(Data)

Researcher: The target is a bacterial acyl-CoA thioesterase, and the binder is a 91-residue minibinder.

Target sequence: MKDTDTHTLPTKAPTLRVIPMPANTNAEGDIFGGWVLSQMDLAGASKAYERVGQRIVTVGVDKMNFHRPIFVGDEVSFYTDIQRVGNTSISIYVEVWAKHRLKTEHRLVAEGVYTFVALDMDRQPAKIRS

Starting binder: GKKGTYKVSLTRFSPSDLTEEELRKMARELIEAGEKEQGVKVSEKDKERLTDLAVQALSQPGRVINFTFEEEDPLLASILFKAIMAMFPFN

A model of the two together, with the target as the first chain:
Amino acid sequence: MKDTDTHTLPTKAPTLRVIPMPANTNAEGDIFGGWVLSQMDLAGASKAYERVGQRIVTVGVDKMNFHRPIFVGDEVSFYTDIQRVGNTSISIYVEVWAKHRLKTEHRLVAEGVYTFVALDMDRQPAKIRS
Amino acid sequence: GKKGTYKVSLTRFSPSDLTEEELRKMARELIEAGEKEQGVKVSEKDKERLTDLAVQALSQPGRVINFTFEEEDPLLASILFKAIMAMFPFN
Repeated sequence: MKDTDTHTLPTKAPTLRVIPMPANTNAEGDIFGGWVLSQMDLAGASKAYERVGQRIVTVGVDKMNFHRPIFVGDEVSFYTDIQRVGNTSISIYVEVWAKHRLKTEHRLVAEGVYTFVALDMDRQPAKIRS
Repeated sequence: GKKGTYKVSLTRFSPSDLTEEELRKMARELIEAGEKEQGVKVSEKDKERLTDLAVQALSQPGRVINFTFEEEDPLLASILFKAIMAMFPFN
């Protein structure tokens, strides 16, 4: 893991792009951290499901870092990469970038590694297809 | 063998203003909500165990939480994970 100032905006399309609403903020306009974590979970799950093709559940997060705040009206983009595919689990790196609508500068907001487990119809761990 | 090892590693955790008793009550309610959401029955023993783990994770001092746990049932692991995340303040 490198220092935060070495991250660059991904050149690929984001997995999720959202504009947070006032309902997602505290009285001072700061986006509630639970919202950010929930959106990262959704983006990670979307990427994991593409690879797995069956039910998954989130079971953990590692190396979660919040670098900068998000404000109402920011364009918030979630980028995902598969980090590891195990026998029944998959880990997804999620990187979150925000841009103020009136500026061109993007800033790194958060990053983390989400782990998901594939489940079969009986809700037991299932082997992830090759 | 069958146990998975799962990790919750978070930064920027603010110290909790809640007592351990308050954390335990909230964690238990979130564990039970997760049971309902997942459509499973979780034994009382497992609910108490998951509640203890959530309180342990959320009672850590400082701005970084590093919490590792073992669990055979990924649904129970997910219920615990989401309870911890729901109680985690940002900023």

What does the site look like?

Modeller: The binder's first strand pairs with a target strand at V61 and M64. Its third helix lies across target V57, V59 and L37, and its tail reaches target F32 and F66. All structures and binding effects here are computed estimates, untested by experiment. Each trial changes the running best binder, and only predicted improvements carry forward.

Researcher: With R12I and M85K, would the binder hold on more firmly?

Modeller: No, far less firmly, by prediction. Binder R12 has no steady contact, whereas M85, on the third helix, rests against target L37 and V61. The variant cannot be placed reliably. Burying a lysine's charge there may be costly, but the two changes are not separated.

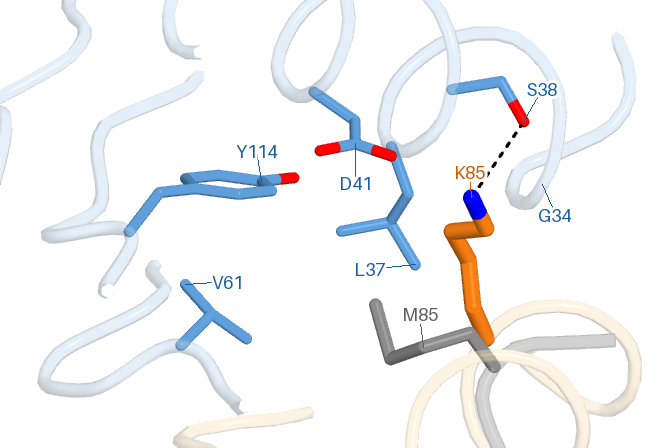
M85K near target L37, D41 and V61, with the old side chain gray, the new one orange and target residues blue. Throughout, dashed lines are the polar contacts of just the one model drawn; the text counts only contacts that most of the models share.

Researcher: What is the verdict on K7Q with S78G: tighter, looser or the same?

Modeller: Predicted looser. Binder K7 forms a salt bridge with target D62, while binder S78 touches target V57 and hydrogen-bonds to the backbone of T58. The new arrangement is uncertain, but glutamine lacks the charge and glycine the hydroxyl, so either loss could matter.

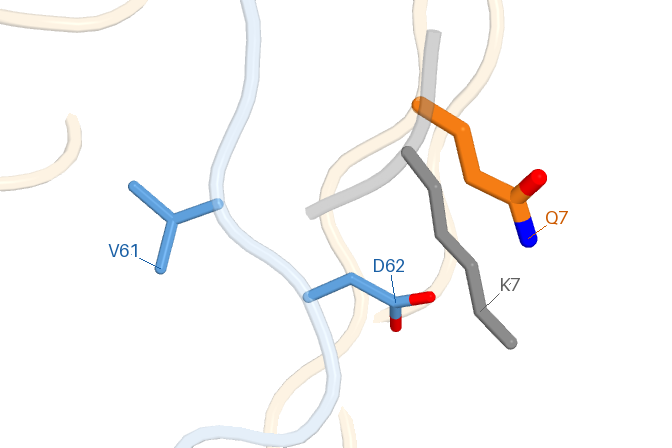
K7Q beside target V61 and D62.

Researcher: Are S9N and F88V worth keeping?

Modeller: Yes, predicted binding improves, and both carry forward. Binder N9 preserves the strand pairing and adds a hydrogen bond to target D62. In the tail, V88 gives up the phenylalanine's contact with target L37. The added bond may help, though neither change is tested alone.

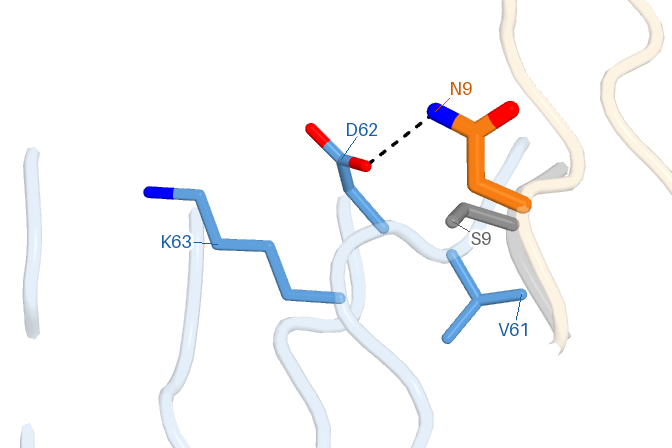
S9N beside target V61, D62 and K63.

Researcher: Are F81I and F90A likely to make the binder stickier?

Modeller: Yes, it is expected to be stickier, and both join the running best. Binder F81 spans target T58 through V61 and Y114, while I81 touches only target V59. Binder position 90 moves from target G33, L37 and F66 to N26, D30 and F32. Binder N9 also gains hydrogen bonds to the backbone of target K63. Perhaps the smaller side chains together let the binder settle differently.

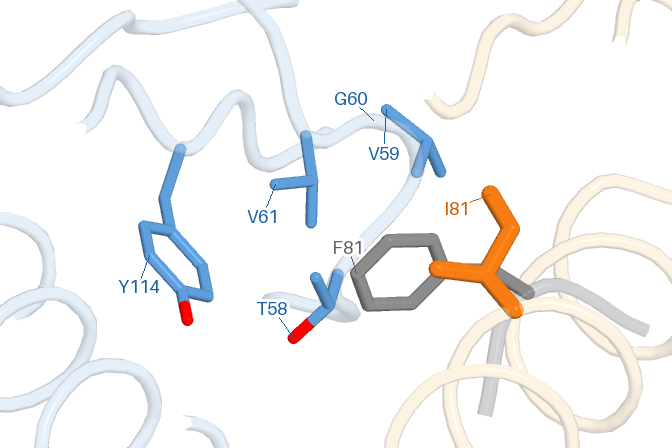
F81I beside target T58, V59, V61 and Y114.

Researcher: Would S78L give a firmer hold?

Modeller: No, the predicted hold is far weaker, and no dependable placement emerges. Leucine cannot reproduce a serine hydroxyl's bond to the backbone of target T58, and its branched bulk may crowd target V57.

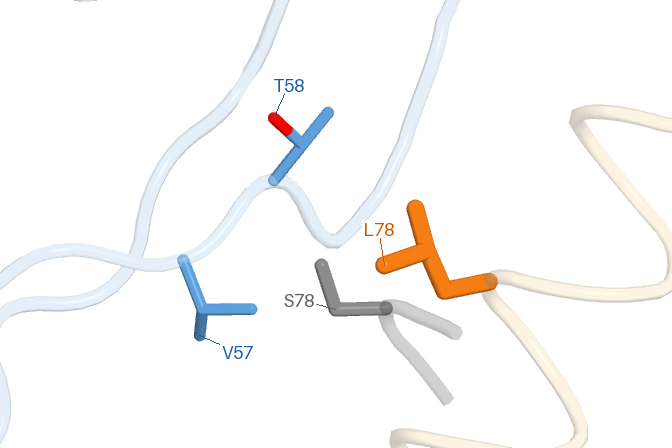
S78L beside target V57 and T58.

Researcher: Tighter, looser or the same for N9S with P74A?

(End Data)

Using the entries above, copy out all lines that contain the string "stickier".

### Answer box
Researcher: Are F81I and F90A likely to make the binder stickier?
Modeller: Yes, it is expected to be stickier, and both join the running best. Binder F81 spans target T58 through V61 and Y114, while I81 touches only target V59. Binder position 90 moves from target G33, L37 and F66 to N26, D30 and F32. Binder N9 also gains hydrogen bonds to the backbone of target K63. Perhaps the smaller side chains together let the binder settle differently.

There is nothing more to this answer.